Dutch Seminar on Optimization (online series) with Moritz Buchem (Maastricht) + Michelle Sweering (CWI)

Everyone is welcome to attend the Dutch Seminar on Optimization (online series) with: Moritz Buchem: Additive Approximation Schemes for Load Balancing problems and Michelle Sweering: Breaking k-Trusses. All information can be found on the website: https://portals.project.cwi.nl/dutch-optimization-seminar/events/seminar-moritz-buchem-maastricht-michelle-sweering-cwi-2-phd-talks

Everyone is welcome to attend the Dutch Seminar on Optimization (online series) with:

Moritz Buchem: Additive Approximation Schemes for Load Balancing problem. Abstract:  We formalize the concept of additive approximation schemes and apply it to load balancing problems on identical machines. Additive approximation schemes compute a solution with an absolute error in the objective of at most  εh for some suitable parameter h and any given ε > 0. We consider the problem of assigning jobs to identical machines with respect to common load balancing objectives like makespan minimization, the Santa Claus problem (on identical machines), and the envy-minimizing Santa Claus problem. For these settings we present additive approximation schemes for h = pmax, the maximum processing time of the jobs.

Our technical contribution is two-fold. First, we introduce a new relaxation based on integrally assigning slots to machines and fractionally assigning jobs to the slots. We refer to this relaxation as the slot-MILP. While it has a linear number of integral variables, we identify structural properties of (near-)optimal solutions, which allow us to compute those in polynomial time. The second technical contribution is a local-search  algorithm which rounds any given solution to the slot-MILP, introducing an additive error on the machine loads of at most εpmax.

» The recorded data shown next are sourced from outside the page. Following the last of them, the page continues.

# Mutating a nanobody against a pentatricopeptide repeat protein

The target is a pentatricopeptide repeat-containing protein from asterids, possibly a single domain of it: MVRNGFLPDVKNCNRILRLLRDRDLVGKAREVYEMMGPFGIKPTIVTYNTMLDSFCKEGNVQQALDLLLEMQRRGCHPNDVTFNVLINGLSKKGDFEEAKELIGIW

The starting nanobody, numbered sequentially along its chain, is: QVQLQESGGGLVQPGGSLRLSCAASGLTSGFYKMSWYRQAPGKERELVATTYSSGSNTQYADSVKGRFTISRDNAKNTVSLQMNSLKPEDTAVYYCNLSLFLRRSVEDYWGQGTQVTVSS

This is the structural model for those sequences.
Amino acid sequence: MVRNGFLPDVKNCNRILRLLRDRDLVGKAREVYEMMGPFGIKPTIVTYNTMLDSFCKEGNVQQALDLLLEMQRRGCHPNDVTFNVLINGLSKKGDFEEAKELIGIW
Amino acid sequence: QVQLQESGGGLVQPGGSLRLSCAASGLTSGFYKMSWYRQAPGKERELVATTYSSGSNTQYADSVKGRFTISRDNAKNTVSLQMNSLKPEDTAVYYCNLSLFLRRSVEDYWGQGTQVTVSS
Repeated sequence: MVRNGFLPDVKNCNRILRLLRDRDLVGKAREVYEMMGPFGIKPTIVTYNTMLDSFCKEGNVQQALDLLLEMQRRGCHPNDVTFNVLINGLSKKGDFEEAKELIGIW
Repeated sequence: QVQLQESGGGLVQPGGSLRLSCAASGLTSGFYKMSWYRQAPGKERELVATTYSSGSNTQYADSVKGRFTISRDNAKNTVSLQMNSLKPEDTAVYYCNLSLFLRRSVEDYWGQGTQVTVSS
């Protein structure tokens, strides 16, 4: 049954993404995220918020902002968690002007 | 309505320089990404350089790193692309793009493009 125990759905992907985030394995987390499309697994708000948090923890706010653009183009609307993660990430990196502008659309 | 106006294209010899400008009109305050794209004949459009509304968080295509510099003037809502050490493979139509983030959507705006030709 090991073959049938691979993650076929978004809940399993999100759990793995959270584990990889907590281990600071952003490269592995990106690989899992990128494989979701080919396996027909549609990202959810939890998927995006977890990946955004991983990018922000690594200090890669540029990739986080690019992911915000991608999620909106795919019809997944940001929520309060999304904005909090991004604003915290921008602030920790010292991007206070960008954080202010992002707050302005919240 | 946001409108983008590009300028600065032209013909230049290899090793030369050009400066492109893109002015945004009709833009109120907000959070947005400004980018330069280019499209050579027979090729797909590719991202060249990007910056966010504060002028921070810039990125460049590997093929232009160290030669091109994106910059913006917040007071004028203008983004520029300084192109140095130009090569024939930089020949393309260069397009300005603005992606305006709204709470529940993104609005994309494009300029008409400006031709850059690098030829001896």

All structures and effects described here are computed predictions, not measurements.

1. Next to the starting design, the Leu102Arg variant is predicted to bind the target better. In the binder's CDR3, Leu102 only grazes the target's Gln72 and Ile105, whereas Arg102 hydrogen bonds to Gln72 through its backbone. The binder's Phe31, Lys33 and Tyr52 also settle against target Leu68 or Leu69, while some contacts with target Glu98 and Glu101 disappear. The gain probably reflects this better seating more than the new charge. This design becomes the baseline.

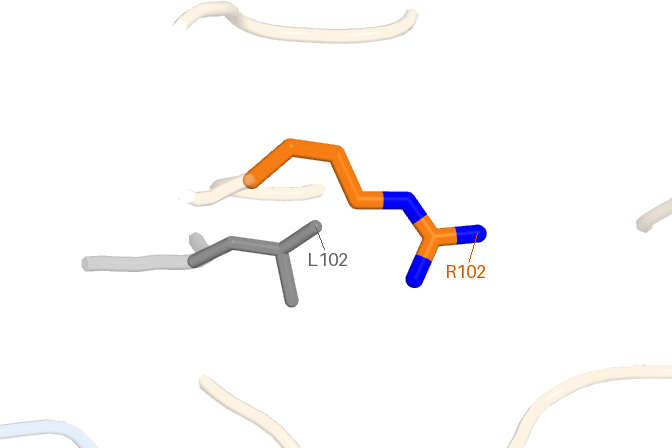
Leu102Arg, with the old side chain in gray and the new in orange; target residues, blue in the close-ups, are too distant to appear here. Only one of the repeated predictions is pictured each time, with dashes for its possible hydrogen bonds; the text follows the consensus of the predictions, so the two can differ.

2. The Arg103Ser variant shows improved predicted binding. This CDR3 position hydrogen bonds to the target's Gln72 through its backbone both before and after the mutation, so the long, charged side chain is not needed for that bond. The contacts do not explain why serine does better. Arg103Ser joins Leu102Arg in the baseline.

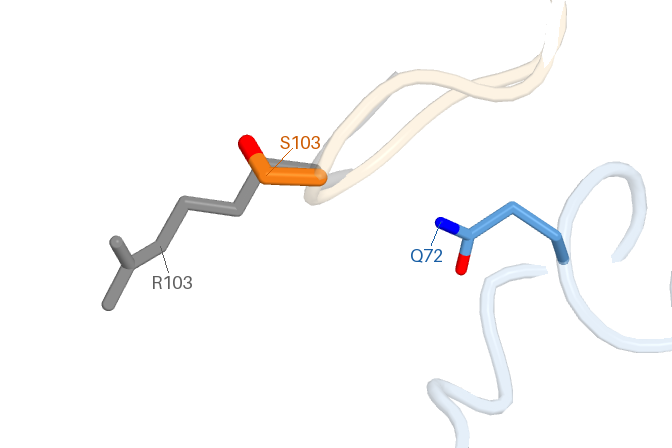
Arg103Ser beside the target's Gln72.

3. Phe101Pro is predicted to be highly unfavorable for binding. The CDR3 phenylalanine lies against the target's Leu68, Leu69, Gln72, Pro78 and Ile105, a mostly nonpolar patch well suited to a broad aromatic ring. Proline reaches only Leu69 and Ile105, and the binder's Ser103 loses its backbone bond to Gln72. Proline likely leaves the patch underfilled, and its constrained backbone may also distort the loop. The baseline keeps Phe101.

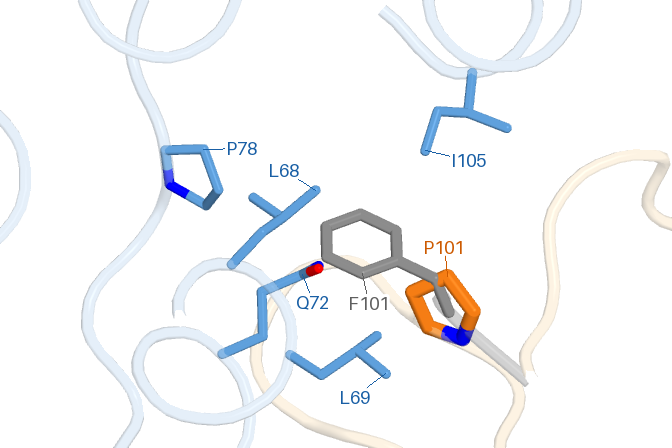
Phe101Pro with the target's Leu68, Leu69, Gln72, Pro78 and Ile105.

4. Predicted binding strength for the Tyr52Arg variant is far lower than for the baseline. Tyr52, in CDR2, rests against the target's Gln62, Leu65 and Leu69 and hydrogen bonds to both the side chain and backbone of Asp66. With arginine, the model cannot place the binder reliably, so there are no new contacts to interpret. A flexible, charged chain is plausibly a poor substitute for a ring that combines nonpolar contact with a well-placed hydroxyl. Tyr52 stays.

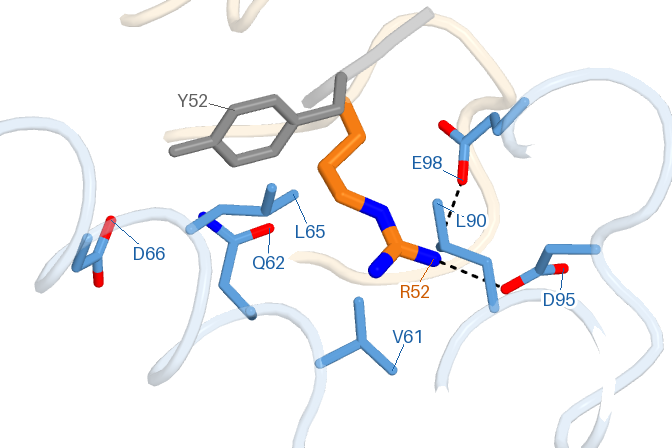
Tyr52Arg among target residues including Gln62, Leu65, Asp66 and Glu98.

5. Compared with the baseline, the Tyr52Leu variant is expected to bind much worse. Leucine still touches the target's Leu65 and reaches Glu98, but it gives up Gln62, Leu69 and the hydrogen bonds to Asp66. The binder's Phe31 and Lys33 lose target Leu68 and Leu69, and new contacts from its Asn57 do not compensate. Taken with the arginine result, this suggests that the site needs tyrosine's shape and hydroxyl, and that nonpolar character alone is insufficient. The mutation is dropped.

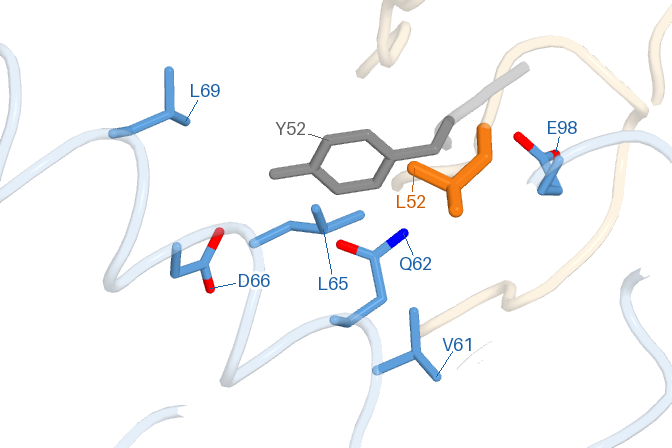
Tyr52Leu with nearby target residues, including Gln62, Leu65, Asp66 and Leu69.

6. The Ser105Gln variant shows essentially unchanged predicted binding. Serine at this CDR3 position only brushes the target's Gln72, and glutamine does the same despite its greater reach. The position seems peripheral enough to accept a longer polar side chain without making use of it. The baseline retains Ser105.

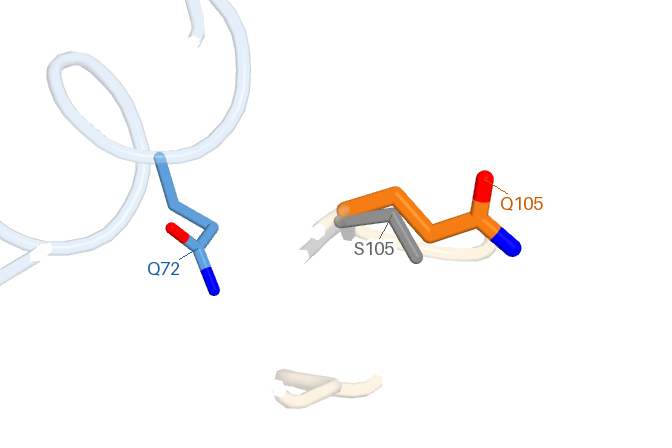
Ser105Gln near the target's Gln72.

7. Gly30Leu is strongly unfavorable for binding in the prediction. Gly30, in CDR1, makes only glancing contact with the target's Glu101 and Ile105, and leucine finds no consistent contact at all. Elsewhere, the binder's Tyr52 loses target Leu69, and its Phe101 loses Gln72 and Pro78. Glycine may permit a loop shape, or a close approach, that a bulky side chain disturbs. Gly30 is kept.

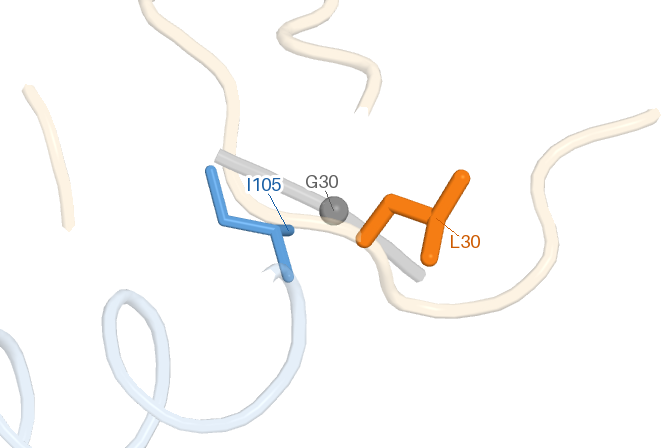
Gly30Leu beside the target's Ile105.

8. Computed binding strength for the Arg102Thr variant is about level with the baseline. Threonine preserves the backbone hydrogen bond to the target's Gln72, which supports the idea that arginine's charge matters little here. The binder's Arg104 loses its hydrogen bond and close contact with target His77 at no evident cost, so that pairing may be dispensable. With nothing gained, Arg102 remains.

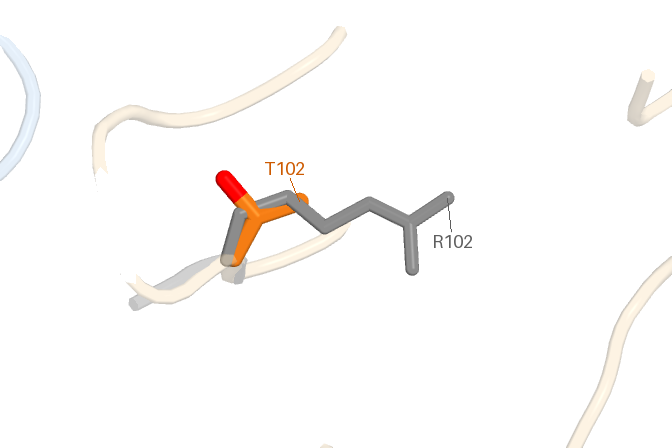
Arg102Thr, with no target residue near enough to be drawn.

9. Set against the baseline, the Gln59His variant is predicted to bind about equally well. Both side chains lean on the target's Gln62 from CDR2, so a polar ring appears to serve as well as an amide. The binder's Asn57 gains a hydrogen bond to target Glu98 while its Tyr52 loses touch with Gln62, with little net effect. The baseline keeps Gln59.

Michelle Sweering: Breaking k-Trusses. Abstract: This talk is about breaking communities in networks, specifically k-trusses.
A subgraph H of G is a k-truss if each edge of H is contained in at least k-2 triangles in H.
We discuss how to break k-trusses by deleting as few edges as possible.
Since the problem of breaking k-trusses is NP-hard and even hard to approximate, we also give various heuristics.